[Records drawn from a dataset]

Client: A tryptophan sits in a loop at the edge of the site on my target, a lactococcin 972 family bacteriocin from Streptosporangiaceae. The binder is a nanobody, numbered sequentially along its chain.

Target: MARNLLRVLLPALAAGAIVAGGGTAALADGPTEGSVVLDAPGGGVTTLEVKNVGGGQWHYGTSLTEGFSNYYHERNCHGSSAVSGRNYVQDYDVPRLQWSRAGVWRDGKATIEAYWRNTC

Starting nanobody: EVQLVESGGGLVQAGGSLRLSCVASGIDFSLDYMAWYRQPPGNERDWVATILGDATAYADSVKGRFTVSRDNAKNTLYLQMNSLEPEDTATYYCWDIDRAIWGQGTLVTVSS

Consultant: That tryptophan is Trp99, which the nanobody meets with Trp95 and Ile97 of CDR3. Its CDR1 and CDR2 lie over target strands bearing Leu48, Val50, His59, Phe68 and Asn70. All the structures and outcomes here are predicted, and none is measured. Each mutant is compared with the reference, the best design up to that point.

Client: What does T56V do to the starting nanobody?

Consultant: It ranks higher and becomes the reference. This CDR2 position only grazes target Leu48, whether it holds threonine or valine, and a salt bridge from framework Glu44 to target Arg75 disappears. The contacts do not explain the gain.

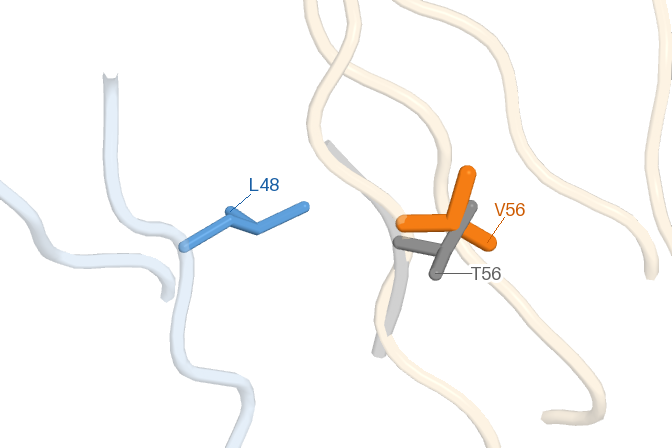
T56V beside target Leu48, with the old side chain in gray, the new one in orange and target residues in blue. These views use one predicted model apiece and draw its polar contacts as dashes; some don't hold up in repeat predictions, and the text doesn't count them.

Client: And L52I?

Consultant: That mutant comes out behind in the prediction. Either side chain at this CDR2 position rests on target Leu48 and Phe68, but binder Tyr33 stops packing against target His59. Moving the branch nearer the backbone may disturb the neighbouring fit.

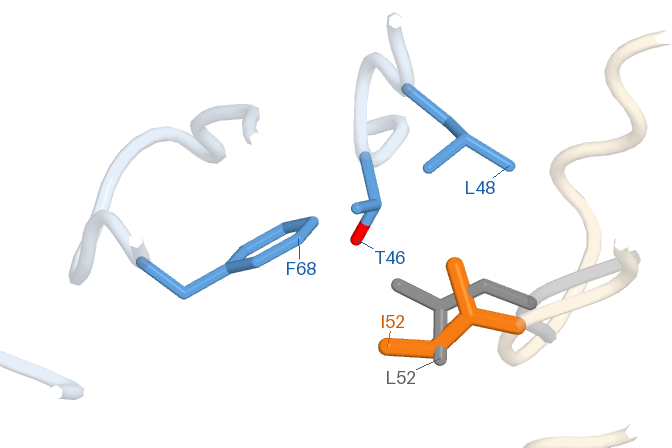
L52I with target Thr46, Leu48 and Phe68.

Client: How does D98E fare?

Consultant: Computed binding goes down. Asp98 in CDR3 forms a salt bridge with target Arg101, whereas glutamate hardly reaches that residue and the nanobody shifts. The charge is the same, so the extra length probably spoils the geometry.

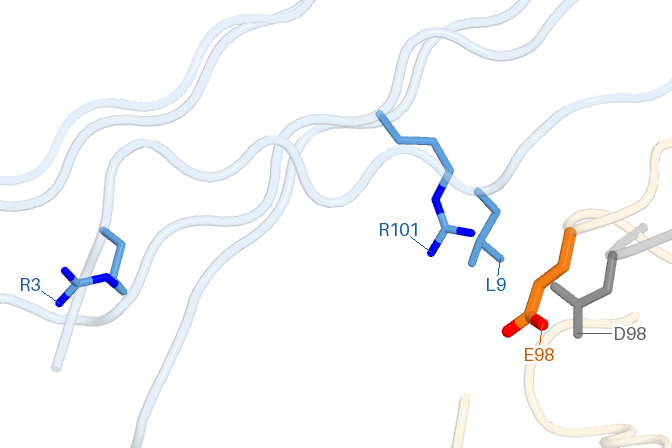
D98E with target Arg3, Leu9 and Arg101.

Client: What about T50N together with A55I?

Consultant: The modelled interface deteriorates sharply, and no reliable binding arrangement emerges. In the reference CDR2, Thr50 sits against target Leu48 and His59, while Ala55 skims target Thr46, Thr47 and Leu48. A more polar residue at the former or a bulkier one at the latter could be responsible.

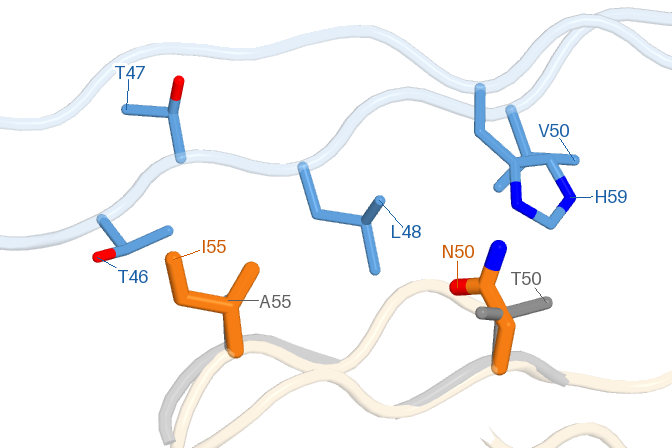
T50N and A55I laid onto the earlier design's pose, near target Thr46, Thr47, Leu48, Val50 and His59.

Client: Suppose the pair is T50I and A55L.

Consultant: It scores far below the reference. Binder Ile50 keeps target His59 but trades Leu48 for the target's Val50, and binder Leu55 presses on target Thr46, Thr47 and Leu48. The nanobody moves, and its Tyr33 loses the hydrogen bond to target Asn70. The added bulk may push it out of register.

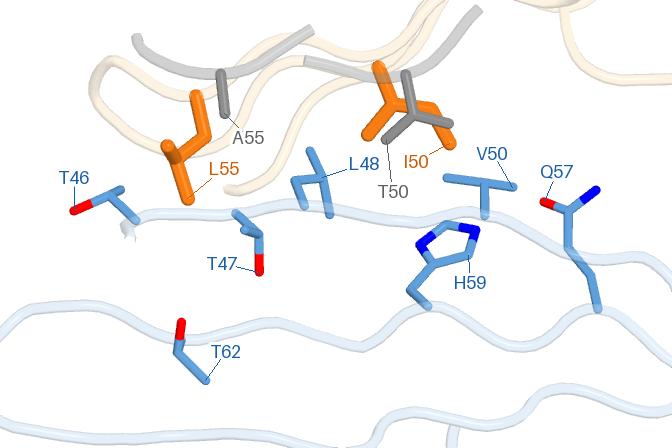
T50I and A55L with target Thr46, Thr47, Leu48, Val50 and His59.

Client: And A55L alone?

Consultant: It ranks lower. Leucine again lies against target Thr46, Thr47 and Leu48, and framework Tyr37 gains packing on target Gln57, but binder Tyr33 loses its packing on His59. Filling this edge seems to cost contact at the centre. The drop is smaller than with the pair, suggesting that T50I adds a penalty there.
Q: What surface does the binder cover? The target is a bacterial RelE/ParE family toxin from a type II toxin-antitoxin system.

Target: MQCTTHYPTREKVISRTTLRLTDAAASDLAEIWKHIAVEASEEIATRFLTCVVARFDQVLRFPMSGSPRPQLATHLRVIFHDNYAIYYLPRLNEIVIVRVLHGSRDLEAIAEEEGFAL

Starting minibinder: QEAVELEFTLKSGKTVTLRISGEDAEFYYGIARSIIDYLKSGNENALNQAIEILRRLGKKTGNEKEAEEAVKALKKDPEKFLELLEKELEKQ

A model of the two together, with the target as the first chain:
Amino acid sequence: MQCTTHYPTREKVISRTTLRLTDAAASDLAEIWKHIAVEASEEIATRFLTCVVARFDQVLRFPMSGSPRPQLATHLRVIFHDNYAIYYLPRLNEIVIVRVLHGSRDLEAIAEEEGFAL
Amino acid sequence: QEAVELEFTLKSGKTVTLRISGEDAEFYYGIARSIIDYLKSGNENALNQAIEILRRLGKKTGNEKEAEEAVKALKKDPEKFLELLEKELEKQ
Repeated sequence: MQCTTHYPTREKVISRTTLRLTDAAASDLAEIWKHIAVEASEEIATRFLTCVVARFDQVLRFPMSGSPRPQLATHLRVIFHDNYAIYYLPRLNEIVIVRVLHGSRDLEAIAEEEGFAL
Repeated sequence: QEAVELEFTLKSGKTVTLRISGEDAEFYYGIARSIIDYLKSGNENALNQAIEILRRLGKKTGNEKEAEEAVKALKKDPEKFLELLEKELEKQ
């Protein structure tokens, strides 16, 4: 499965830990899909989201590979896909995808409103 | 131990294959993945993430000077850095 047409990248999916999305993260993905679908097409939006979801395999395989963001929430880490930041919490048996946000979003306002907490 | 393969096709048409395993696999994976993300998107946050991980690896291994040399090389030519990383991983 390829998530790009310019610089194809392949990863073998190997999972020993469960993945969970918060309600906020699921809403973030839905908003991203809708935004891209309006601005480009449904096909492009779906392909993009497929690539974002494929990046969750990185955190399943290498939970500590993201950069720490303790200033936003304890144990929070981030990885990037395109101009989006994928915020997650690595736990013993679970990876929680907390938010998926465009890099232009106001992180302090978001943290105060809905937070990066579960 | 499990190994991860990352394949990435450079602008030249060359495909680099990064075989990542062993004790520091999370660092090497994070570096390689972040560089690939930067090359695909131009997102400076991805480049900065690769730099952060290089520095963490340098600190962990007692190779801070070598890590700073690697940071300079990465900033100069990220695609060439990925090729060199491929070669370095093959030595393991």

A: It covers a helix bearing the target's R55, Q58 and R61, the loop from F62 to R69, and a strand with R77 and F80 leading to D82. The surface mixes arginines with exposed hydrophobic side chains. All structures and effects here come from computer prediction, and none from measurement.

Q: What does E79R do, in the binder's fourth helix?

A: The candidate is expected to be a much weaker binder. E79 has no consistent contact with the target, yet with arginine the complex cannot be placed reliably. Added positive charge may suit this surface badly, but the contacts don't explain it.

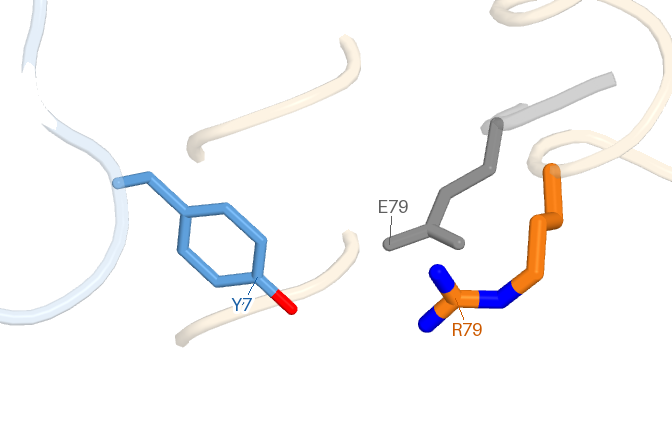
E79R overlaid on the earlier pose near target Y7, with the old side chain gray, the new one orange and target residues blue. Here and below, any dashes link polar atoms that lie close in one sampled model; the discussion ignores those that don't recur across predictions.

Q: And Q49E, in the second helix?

-- DIRECTIONS FOR THIS TASK --
As the answer, set down only the lines from the data above between the one holding "T50I and A55L with" and the one holding "Consultant: It ranks lower.", inclusive, exactly as they read.

-- SOLUTION TO THE EXERCISE --
T50I and A55L with target Thr46, Thr47, Leu48, Val50 and His59.

Client: And A55L alone?

Consultant: It ranks lower. Leucine again lies against target Thr46, Thr47 and Leu48, and framework Tyr37 gains packing on target Gln57, but binder Tyr33 loses its packing on His59. Filling this edge seems to cost contact at the centre. The drop is smaller than with the pair, suggesting that T50I adds a penalty there.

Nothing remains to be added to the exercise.